Rest of ch 6 lecture (previous recording is also ch 6)

Standardized Distributions and Calculating Probabilities

  • Standardized distributions are crucial for calculating proportions and probabilities within different regions of a distribution curve.

  • The area under the region of the curve indicates the probability of corresponding scores falling within that region.

Standard Normal Distribution

  • When discussing standardized distributions, the focus is often on the normal distribution which has:

    • A mean of 0

    • A standard deviation of 1

  • To facilitate probability calculations, scores are transformed into z-scores using a formula that standardizes these values.

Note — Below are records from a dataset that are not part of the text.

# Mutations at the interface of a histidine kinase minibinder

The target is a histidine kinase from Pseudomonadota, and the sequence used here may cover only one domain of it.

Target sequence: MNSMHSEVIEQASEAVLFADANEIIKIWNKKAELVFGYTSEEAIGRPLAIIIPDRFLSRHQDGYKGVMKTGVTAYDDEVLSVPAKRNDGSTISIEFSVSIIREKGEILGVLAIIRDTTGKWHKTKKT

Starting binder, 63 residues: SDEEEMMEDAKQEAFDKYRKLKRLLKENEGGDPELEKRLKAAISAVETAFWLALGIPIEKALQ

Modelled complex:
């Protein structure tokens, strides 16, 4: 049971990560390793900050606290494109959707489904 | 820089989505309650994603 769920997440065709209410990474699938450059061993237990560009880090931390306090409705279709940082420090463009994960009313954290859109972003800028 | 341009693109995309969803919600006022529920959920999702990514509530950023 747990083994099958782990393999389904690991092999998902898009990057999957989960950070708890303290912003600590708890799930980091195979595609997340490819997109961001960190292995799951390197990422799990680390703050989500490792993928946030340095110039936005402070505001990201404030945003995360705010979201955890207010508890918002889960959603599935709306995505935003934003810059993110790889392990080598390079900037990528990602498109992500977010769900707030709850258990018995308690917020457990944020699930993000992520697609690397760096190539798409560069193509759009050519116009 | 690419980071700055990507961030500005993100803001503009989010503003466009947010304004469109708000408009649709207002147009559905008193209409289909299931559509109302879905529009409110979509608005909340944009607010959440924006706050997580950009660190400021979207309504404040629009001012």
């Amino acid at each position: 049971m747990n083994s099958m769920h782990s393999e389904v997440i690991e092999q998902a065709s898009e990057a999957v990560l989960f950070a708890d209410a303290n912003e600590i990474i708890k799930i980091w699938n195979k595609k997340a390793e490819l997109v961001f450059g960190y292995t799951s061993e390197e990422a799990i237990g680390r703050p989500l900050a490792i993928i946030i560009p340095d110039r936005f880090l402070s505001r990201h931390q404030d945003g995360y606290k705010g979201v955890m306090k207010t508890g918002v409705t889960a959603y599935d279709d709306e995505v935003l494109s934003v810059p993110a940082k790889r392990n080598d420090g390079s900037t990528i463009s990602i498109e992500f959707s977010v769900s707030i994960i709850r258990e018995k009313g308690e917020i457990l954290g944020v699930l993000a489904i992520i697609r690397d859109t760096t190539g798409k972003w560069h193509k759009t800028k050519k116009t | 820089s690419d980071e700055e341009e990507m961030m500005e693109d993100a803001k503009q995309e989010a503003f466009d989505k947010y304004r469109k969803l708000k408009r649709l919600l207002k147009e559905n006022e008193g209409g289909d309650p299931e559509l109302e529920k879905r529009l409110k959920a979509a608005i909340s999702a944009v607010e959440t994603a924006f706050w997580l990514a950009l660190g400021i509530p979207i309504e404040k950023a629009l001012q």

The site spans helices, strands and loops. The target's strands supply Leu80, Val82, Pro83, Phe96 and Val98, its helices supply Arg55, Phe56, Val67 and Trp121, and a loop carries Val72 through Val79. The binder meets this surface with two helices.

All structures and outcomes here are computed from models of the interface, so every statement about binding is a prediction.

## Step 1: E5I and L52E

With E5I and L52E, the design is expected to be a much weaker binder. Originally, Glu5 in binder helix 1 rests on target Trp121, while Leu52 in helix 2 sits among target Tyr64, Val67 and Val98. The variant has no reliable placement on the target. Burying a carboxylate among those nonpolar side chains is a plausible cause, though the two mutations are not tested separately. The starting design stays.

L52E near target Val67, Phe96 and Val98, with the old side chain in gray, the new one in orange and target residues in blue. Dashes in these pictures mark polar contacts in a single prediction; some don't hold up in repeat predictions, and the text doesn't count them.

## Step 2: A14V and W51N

Areas Under the Curve in Standard Normal Distribution

  • Understanding the area under the curve helps in evaluating probabilities:

    • 34.13% of the distribution falls between the mean and 1 standard deviation above the mean.

    • 13.59% falls between 1 and 2 standard deviations above the mean.

    • 2.28% falls above 2 standard deviations above the mean.

    • The distribution is symmetrical, allowing reverse application of these percentages for scores below the mean.

Important Properties of Normal Distribution

  • A normal distribution allows for applying calculus principles to find areas under the curve, albeit not directly in class.

  • The normal distribution can beautifully summarize any distribution into a standard format using z-scores:

    • Approximately 68% fall within 1 standard deviation of the mean.

    • About 95% fall within 2 standard deviations.

    • More than 99% fall within 3 standard deviations.

  • Those scoring more than 3 standard deviations from the mean are considered rare (less than 1% of the distribution).

Z-Scores and Their Calculation

  • Z-scores enable the transformation of raw scores in a distribution to standardized scores, which leads to easier interpretation of where other scores lie in terms of the mean and standard deviation.

  • The z-score formula is used broadly, which allows for the solving of different questions related to calculating proportions or probabilities based on transformed data.

Real-World Application of Z-Scores

  • In real-world application, IQ scores are often standardized to have a mean of 100 and a standard deviation of 15.

    • Example: A score of 100 represents the average; z-scores help to identify how far a particular IQ score deviates from this average.

Proportions and Population

  • Calculating proportions can be approached in several steps:

    1. Transform the raw score (x) to a z-score.

    2. Use the unit normal table to obtain the probability associated with that z-score.

  • Understand the terminology:

    • Body of Distribution refers to the larger slice when the distribution is split.

    • Tail of Distribution refers to the smaller slice that extends towards the extremes of the distribution.

Utilizing Statistical Tables

  • The unit normal table is essential for identifying probabilities corresponding to z-scores:

    • It lists z-scores and provides the proportion of scores that lie below them, helping to visualize the body and tail of the distribution.

  • Clarity of where a z-score lies (body vs. tail) is crucial for proper interpretation of the table.

  • When dealing with the tails, both positive and negative z-scores equally reflect their respective proportion due to the symmetry of the normal distribution.

Miscellaneous

  • Be mindful that in different regions or countries (e.g., Canada), terminology may differ (e.g., 'zed scores').

  • Practice with unit normal tables will be essential, particularly for exam preparation.

  • Engagement in practical applications through classroom exercises and homework will reinforce understanding.